The answer must consist of every line from the entries below that contains the word "QVQLQESGGGLVQAGGSLRLSCAASGTTVSIRPVGWYRQAPGKERELVAGILSRDLRVYADSVKGRFTISRDNAKNTVYLQMNSLKPEDTAVYYCAVARRGGLSLSGRGAYWGQGTQVTVSS".

• **PROVIDED ENTRIES**:
————————

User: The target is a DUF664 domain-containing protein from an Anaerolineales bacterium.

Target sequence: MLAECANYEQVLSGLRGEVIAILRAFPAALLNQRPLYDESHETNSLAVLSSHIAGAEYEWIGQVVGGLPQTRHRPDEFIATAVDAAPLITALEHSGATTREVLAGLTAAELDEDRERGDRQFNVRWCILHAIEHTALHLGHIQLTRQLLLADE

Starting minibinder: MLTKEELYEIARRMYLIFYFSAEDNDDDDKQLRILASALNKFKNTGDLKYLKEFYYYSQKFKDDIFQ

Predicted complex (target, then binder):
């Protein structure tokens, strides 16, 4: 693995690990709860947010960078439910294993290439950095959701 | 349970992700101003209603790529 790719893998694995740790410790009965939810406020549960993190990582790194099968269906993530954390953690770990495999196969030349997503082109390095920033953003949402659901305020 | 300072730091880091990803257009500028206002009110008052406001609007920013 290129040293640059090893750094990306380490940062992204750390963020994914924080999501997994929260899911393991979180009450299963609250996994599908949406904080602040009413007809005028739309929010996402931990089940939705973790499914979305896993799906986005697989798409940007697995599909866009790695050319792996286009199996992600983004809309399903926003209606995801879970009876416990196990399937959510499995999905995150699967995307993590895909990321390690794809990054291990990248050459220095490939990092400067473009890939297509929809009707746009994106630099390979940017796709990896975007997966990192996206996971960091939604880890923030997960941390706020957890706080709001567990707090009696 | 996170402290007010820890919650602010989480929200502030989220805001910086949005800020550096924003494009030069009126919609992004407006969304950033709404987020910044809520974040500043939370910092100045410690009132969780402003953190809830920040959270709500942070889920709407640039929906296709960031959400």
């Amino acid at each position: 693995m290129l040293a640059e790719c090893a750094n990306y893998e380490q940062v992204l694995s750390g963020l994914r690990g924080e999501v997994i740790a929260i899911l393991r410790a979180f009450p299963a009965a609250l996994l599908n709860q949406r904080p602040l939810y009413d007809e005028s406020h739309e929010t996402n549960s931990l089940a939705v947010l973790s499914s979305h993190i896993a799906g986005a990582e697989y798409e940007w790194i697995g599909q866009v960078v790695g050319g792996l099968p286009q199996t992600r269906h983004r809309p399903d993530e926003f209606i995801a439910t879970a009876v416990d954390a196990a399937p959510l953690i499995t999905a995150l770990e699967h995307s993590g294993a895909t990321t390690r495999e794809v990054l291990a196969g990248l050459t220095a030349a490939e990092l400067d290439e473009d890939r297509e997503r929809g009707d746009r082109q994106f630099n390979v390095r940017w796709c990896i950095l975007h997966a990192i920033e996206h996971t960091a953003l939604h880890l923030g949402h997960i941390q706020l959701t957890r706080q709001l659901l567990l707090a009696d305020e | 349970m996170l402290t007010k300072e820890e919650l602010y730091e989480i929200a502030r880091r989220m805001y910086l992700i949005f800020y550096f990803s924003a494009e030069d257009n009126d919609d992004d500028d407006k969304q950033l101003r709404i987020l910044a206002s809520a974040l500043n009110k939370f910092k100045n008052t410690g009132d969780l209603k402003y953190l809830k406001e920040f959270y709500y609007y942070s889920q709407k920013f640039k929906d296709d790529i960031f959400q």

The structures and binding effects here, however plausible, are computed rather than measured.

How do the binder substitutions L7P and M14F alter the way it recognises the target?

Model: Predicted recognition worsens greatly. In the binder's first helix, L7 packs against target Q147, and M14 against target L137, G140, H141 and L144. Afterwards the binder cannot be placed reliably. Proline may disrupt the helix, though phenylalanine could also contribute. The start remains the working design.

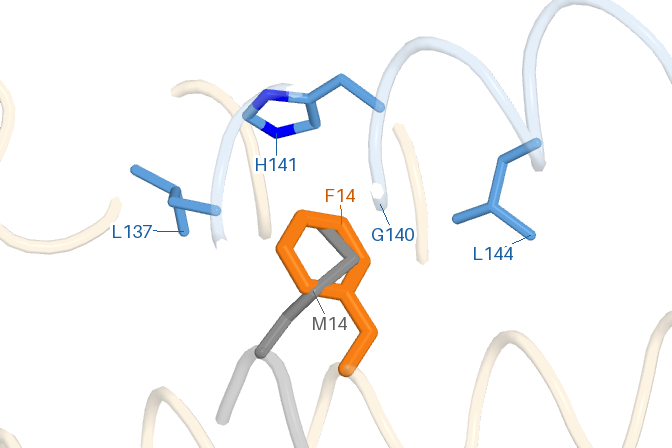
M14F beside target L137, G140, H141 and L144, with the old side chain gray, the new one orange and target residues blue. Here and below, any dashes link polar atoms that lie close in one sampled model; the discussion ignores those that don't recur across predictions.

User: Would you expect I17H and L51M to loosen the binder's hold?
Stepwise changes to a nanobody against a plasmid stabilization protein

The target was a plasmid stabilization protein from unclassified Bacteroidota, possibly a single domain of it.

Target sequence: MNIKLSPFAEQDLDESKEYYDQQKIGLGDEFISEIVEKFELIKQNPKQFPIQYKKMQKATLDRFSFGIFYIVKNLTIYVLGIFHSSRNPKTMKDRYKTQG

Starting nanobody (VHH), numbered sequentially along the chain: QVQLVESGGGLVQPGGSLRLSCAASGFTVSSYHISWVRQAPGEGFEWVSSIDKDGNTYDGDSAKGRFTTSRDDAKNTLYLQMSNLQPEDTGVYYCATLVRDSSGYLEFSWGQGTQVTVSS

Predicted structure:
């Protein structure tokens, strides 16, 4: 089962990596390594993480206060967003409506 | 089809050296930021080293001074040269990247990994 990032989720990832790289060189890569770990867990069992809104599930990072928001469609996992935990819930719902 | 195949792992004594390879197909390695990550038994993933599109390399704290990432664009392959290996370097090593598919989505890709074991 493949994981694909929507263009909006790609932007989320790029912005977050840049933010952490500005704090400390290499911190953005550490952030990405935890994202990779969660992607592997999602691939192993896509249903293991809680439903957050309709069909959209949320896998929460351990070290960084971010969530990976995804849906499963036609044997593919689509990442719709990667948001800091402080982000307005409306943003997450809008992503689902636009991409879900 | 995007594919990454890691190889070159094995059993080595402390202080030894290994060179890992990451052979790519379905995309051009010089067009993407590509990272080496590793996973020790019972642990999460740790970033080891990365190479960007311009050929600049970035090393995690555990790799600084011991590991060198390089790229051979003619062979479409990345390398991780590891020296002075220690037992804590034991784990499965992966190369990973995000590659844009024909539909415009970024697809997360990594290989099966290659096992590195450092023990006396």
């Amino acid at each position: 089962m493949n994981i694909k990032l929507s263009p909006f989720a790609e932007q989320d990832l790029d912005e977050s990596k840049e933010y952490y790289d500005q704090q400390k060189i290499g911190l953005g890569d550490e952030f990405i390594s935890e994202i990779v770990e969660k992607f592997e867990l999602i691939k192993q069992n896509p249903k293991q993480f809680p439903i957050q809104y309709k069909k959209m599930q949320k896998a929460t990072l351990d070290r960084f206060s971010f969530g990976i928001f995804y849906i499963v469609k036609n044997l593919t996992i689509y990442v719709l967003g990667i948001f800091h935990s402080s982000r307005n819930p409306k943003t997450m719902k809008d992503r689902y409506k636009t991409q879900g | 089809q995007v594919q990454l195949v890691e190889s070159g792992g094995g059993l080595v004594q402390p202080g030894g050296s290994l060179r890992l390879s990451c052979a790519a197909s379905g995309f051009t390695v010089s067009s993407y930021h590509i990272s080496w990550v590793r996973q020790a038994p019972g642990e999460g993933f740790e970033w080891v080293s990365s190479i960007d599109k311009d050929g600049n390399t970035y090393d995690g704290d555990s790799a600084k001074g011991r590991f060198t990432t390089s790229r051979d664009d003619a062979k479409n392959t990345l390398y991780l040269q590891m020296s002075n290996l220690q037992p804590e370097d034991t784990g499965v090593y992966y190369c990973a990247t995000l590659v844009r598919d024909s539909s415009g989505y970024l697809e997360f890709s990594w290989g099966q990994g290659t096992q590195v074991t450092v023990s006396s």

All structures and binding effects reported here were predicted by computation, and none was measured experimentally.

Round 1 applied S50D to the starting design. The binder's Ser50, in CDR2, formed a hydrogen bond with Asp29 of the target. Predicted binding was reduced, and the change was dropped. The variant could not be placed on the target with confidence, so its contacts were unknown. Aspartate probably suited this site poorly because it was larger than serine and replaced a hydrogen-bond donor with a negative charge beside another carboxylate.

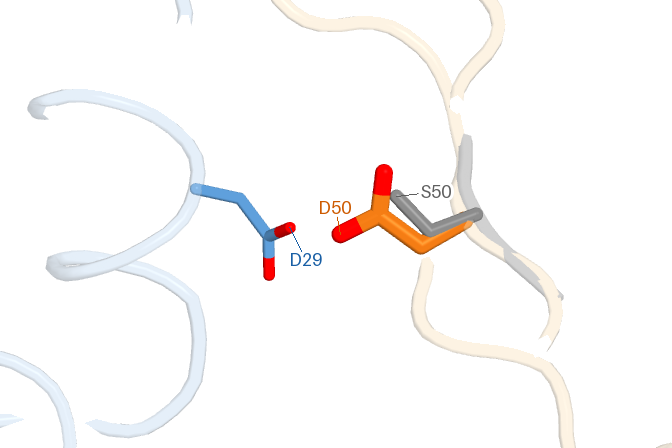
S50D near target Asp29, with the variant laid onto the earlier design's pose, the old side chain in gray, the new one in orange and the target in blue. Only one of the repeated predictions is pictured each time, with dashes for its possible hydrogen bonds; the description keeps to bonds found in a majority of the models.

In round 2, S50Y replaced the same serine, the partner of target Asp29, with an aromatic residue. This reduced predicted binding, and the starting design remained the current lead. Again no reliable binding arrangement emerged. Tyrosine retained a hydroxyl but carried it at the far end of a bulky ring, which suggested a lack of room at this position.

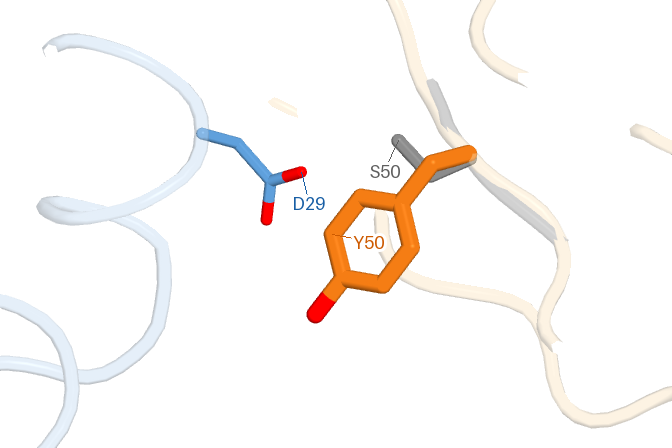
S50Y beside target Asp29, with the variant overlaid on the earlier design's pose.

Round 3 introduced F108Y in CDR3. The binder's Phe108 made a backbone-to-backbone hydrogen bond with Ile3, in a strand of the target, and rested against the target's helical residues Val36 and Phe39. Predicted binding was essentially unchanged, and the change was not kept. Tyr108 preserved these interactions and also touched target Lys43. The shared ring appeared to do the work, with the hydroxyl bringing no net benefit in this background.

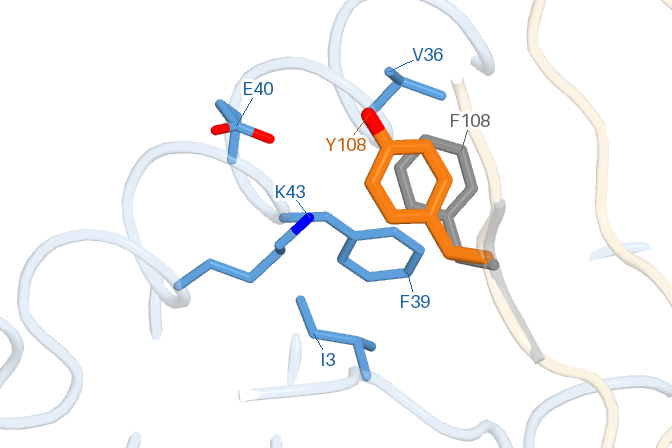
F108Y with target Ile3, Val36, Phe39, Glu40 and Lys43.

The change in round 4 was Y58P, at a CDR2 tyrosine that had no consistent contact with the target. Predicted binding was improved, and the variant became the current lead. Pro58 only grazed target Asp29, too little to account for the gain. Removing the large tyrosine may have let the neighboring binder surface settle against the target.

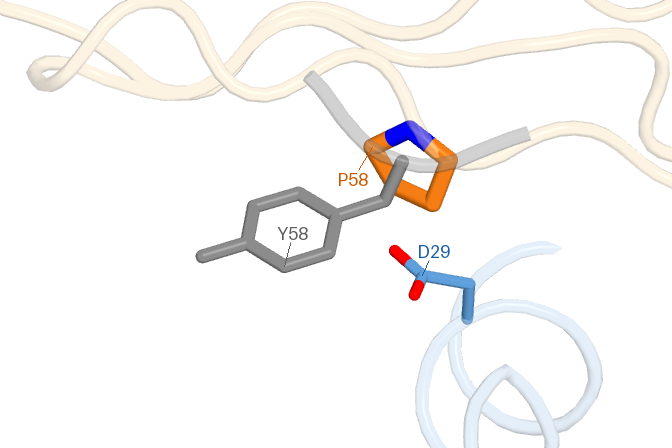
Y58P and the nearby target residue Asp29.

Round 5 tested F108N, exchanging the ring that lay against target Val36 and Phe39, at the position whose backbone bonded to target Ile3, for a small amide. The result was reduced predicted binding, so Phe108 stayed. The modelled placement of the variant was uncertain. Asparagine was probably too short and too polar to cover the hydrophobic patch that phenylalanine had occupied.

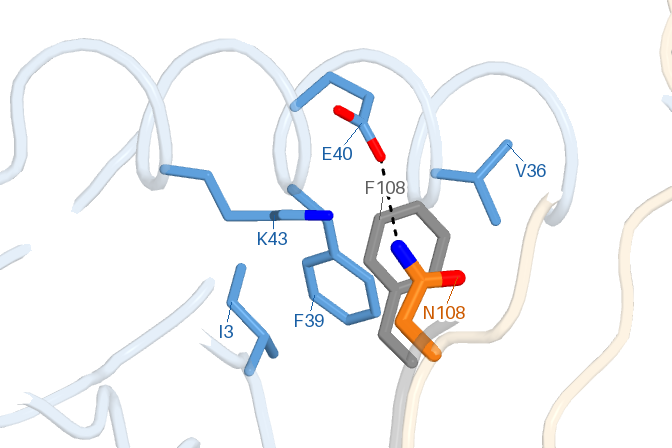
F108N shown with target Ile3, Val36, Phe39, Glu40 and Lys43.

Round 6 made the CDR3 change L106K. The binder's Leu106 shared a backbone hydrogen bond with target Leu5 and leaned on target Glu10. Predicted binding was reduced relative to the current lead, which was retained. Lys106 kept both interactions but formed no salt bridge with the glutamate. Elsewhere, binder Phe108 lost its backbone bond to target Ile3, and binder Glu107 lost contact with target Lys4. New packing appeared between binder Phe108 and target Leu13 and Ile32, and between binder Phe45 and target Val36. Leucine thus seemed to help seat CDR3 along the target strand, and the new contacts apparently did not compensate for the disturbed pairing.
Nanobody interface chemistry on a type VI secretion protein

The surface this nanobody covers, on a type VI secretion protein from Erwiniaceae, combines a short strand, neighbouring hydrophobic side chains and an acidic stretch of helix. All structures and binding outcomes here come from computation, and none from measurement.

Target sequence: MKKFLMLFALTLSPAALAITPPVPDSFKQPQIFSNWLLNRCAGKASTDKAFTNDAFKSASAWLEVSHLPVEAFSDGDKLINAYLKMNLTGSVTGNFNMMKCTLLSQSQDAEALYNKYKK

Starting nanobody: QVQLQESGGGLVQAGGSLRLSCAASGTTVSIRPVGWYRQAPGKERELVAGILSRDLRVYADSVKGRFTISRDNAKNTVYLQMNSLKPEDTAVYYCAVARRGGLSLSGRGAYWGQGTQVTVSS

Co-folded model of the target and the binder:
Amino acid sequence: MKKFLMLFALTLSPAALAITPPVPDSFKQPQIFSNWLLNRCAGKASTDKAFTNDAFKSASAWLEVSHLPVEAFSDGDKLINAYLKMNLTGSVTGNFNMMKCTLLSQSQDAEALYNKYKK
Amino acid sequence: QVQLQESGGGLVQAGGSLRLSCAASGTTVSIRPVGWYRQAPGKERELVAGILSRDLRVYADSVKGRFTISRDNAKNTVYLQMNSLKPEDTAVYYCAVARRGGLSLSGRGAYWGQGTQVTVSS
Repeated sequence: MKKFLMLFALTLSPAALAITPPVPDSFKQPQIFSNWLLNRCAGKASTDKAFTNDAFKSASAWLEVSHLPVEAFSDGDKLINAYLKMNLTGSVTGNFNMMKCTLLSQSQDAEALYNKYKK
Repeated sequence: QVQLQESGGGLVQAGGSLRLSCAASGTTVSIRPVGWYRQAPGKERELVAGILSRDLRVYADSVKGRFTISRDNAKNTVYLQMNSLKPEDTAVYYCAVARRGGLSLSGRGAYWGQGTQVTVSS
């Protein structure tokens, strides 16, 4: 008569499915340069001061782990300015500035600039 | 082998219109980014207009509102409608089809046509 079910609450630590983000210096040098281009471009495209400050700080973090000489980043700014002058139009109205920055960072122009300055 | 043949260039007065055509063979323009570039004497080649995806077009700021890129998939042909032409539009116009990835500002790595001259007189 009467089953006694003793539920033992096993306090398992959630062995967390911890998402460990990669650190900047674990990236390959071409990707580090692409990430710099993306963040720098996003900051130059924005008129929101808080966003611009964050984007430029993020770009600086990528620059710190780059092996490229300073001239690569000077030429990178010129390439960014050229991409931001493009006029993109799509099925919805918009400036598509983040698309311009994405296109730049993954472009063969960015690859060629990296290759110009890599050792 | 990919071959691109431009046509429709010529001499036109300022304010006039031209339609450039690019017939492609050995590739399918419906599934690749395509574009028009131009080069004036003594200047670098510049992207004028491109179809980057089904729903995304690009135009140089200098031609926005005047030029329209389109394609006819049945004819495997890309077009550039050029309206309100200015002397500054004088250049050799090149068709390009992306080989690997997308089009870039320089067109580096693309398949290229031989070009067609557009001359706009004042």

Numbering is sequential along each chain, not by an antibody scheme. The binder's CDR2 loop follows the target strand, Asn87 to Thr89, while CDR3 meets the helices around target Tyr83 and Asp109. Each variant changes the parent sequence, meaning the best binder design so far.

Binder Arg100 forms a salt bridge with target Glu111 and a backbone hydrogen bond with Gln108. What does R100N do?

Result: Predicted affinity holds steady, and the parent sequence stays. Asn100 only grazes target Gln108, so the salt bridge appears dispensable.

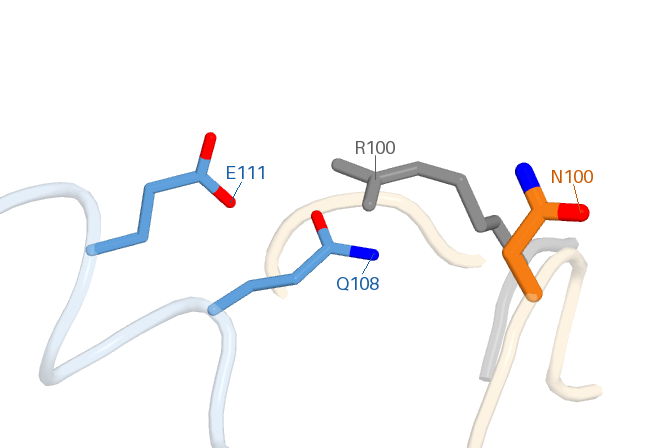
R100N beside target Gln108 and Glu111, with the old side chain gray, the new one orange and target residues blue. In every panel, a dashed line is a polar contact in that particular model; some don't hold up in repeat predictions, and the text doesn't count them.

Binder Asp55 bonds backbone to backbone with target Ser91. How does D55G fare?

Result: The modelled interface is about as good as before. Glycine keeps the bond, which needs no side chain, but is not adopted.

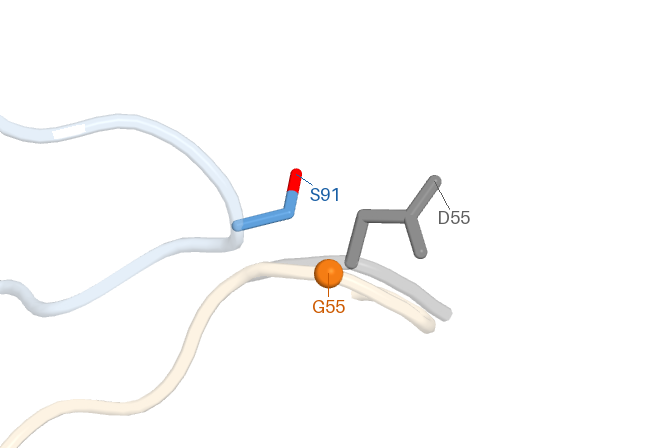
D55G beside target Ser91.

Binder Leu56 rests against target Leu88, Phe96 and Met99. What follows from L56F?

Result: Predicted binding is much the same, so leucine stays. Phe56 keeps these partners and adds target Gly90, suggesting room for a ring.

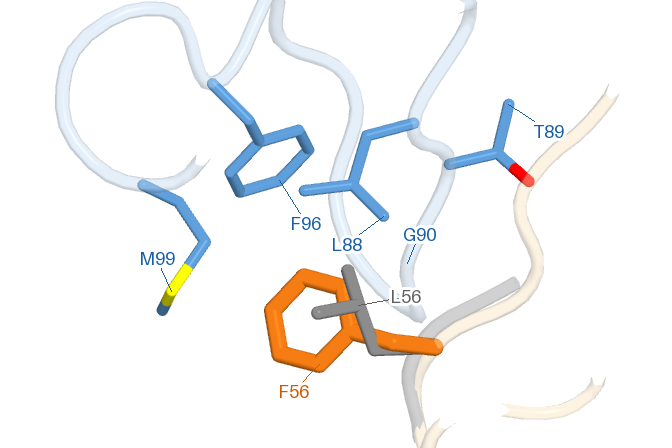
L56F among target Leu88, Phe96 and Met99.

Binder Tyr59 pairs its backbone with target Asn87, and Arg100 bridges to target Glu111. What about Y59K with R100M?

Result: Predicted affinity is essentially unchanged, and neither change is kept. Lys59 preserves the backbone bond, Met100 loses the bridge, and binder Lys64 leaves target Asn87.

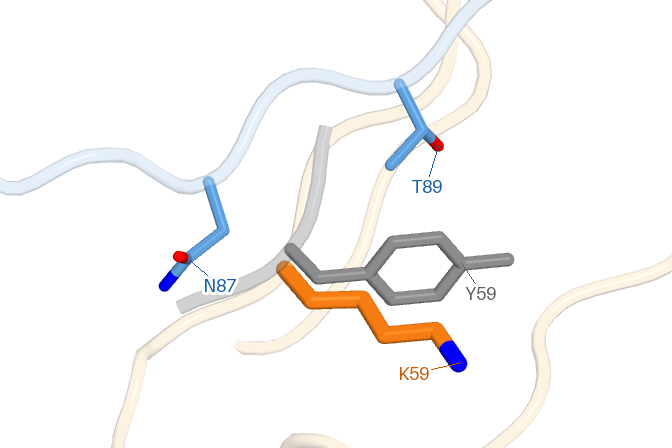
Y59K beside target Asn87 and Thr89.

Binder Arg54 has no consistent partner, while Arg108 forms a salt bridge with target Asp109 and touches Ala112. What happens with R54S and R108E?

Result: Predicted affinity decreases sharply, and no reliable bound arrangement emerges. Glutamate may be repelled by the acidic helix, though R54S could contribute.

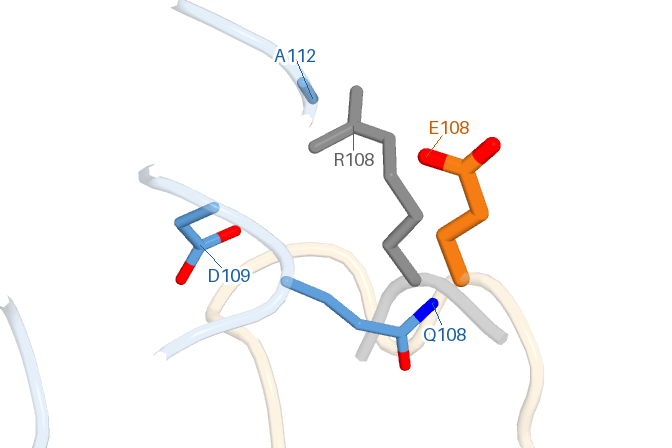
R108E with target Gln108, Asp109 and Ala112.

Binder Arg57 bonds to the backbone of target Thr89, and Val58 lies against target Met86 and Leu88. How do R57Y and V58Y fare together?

————————

• **EXPECTED OUTPUT**:
Starting nanobody: QVQLQESGGGLVQAGGSLRLSCAASGTTVSIRPVGWYRQAPGKERELVAGILSRDLRVYADSVKGRFTISRDNAKNTVYLQMNSLKPEDTAVYYCAVARRGGLSLSGRGAYWGQGTQVTVSS
Amino acid sequence: QVQLQESGGGLVQAGGSLRLSCAASGTTVSIRPVGWYRQAPGKERELVAGILSRDLRVYADSVKGRFTISRDNAKNTVYLQMNSLKPEDTAVYYCAVARRGGLSLSGRGAYWGQGTQVTVSS
Repeated sequence: QVQLQESGGGLVQAGGSLRLSCAASGTTVSIRPVGWYRQAPGKERELVAGILSRDLRVYADSVKGRFTISRDNAKNTVYLQMNSLKPEDTAVYYCAVARRGGLSLSGRGAYWGQGTQVTVSS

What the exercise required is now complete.